Exercise inputs: Begin

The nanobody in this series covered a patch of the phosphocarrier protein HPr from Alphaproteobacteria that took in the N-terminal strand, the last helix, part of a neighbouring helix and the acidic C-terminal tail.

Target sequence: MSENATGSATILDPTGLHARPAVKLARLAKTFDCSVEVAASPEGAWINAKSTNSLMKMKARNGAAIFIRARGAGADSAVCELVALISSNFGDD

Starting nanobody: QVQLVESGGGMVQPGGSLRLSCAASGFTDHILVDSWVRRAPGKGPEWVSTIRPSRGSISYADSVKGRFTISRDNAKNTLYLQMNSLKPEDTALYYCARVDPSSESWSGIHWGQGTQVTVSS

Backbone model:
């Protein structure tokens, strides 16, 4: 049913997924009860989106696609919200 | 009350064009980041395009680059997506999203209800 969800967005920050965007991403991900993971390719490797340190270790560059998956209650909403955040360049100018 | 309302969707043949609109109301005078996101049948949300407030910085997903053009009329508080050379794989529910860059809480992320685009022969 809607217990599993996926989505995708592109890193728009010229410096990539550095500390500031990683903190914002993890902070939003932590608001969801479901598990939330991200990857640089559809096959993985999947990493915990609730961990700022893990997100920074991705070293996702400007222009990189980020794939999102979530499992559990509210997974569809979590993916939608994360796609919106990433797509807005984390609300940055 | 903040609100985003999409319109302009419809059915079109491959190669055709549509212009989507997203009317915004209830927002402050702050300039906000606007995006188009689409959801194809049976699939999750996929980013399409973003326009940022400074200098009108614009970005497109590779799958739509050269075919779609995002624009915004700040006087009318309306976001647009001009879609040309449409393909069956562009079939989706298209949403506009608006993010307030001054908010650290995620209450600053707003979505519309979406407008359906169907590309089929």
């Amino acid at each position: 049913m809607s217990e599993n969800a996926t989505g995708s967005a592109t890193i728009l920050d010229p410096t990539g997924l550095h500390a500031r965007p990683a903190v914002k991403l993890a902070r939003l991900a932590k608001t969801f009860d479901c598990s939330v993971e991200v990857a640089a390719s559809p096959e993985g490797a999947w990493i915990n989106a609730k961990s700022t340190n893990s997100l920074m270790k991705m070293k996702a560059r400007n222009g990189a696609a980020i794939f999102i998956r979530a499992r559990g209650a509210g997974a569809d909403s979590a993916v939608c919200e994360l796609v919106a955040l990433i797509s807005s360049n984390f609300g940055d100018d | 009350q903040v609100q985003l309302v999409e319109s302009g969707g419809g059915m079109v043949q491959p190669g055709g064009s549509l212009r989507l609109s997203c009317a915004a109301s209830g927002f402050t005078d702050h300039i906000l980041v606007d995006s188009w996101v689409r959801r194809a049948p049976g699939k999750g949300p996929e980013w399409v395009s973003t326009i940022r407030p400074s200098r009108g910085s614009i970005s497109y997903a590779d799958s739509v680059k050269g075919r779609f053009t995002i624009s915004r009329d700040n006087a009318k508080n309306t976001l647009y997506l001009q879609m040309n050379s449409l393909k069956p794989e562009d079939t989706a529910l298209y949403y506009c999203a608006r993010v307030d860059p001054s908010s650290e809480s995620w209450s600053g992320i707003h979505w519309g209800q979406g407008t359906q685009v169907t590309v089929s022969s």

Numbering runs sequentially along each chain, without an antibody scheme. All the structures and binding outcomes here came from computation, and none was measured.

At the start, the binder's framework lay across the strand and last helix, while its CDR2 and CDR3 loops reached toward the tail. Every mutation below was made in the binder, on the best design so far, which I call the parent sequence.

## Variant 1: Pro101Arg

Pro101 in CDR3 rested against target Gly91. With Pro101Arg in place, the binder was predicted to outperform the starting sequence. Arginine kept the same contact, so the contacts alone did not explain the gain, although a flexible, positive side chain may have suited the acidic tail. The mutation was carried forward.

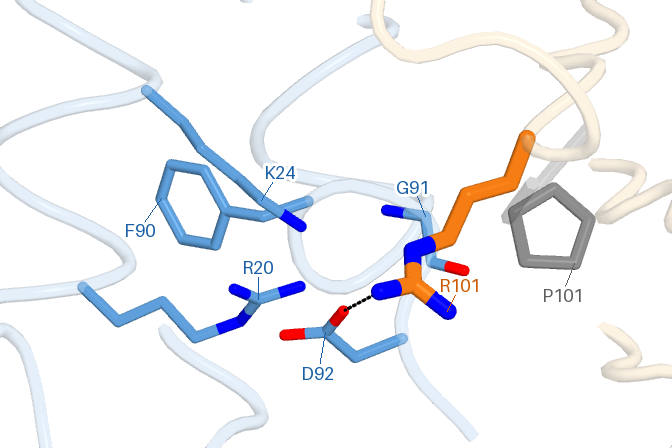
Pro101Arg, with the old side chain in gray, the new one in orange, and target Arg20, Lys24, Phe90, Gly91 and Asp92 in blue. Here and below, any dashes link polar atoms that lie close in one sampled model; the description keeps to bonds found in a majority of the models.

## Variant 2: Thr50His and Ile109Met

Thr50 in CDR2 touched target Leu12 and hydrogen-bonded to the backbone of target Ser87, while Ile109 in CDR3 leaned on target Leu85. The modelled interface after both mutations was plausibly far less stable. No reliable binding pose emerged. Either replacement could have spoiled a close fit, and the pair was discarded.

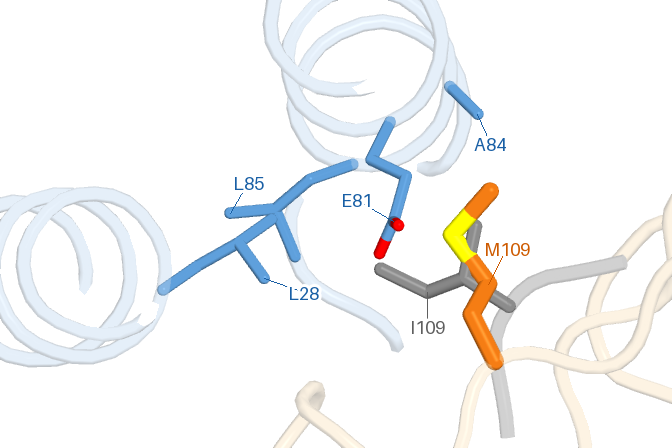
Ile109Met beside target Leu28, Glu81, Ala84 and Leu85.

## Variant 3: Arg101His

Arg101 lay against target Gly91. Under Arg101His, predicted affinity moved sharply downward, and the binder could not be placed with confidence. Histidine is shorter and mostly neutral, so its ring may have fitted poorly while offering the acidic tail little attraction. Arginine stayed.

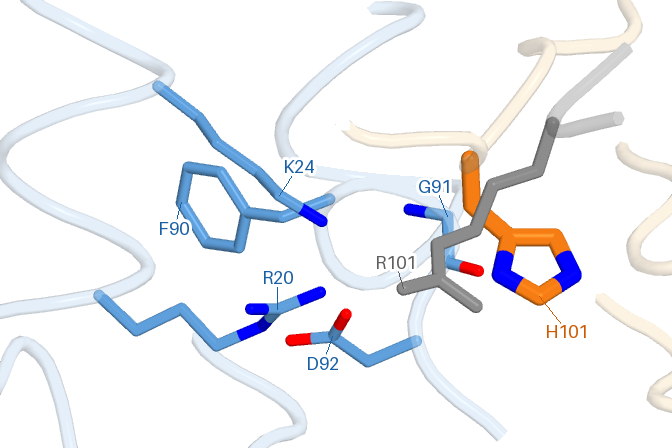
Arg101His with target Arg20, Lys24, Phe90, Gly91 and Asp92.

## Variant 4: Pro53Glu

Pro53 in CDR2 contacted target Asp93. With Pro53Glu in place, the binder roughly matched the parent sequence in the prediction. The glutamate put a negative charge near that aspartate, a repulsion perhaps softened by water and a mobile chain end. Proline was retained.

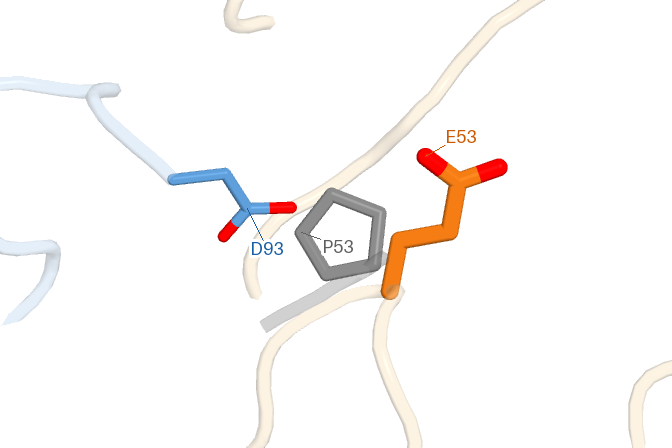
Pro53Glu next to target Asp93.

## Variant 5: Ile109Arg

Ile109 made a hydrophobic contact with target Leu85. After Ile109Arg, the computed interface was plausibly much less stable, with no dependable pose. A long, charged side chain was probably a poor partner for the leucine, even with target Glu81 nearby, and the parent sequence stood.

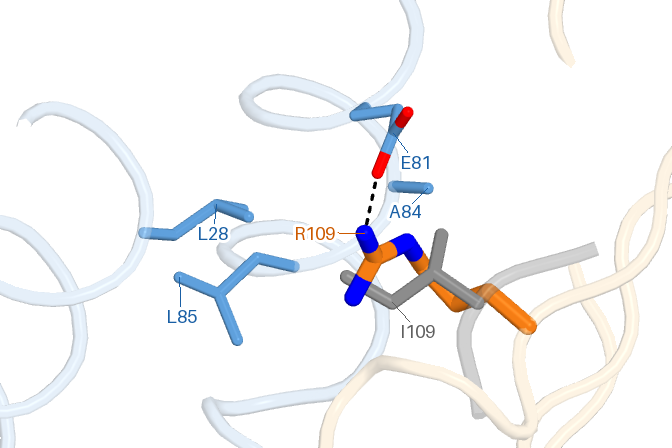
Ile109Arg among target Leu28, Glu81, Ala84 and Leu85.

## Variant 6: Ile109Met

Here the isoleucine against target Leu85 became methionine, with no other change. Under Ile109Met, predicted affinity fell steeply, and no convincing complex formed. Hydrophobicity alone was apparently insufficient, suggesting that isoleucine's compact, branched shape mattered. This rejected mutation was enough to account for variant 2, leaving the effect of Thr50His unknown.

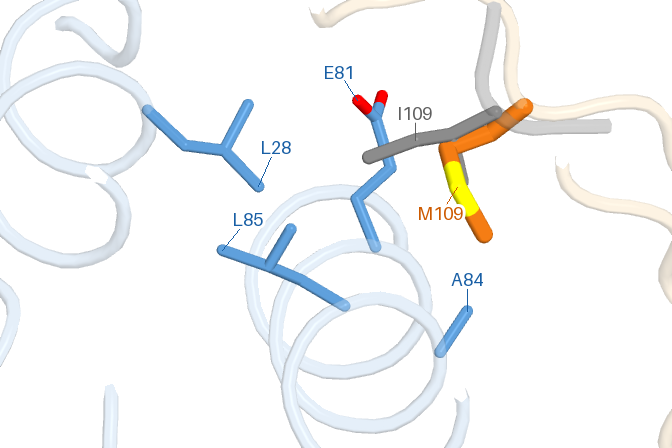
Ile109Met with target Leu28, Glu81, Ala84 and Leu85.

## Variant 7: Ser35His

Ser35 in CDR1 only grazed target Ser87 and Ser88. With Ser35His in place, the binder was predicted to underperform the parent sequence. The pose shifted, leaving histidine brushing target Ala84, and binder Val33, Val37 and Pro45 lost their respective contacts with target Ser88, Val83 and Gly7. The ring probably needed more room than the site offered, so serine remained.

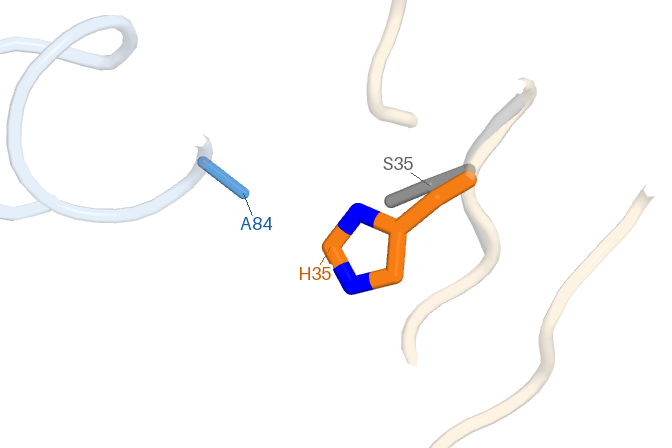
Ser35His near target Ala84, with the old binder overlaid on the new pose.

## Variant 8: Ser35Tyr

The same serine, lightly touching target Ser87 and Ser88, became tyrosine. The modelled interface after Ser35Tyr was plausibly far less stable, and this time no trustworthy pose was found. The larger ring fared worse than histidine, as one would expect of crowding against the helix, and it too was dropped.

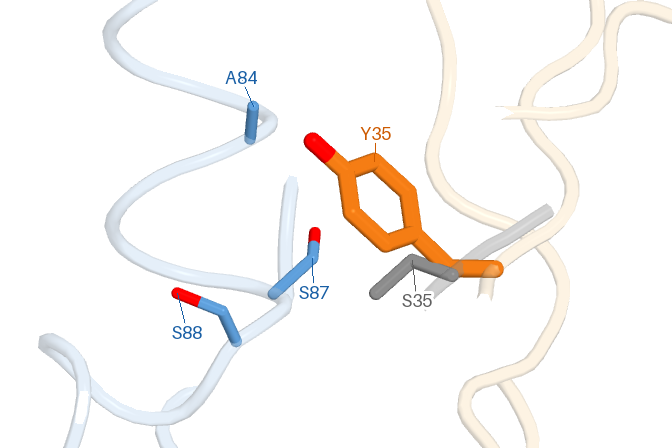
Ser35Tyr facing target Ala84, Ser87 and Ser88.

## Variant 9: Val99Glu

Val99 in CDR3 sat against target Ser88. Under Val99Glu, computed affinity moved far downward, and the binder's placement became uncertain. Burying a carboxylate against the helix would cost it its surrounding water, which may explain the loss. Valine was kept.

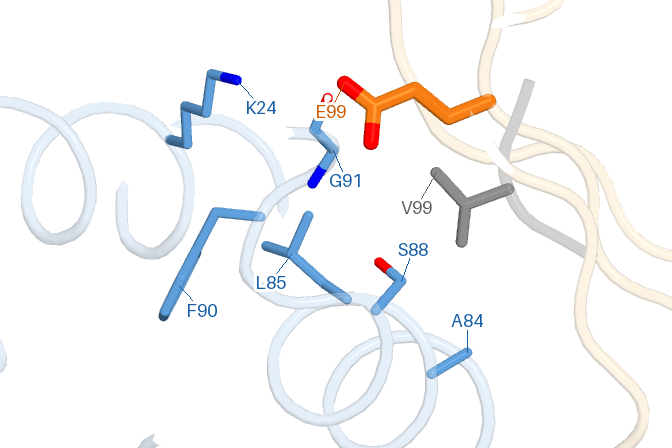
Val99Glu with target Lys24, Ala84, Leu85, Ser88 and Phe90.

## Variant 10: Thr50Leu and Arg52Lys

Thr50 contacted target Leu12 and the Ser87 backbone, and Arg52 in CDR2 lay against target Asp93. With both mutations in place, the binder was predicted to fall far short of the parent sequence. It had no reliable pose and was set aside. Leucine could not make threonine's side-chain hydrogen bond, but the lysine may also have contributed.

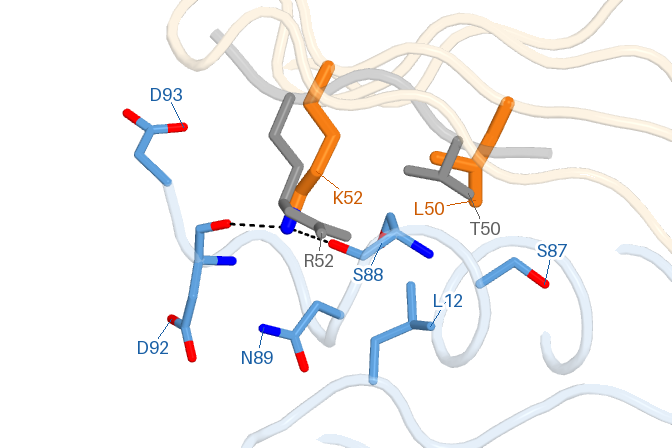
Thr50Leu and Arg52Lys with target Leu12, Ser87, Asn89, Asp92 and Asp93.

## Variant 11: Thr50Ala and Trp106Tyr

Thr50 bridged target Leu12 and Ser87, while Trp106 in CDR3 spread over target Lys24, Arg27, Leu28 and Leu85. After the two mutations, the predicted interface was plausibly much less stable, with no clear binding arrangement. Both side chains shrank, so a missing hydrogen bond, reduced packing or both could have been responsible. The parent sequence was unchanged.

Exercise inputs: End

* [Try it]:
Gather all lines from the listing above in which "serine" occurs.

* [Solution to this exercise]:
Ser35 in CDR1 only grazed target Ser87 and Ser88. With Ser35His in place, the binder was predicted to underperform the parent sequence. The pose shifted, leaving histidine brushing target Ala84, and binder Val33, Val37 and Pro45 lost their respective contacts with target Ser88, Val83 and Gly7. The ring probably needed more room than the site offered, so serine remained.
The same serine, lightly touching target Ser87 and Ser88, became tyrosine. The modelled interface after Ser35Tyr was plausibly far less stable, and this time no trustworthy pose was found. The larger ring fared worse than histidine, as one would expect of crowding against the helix, and it too was dropped.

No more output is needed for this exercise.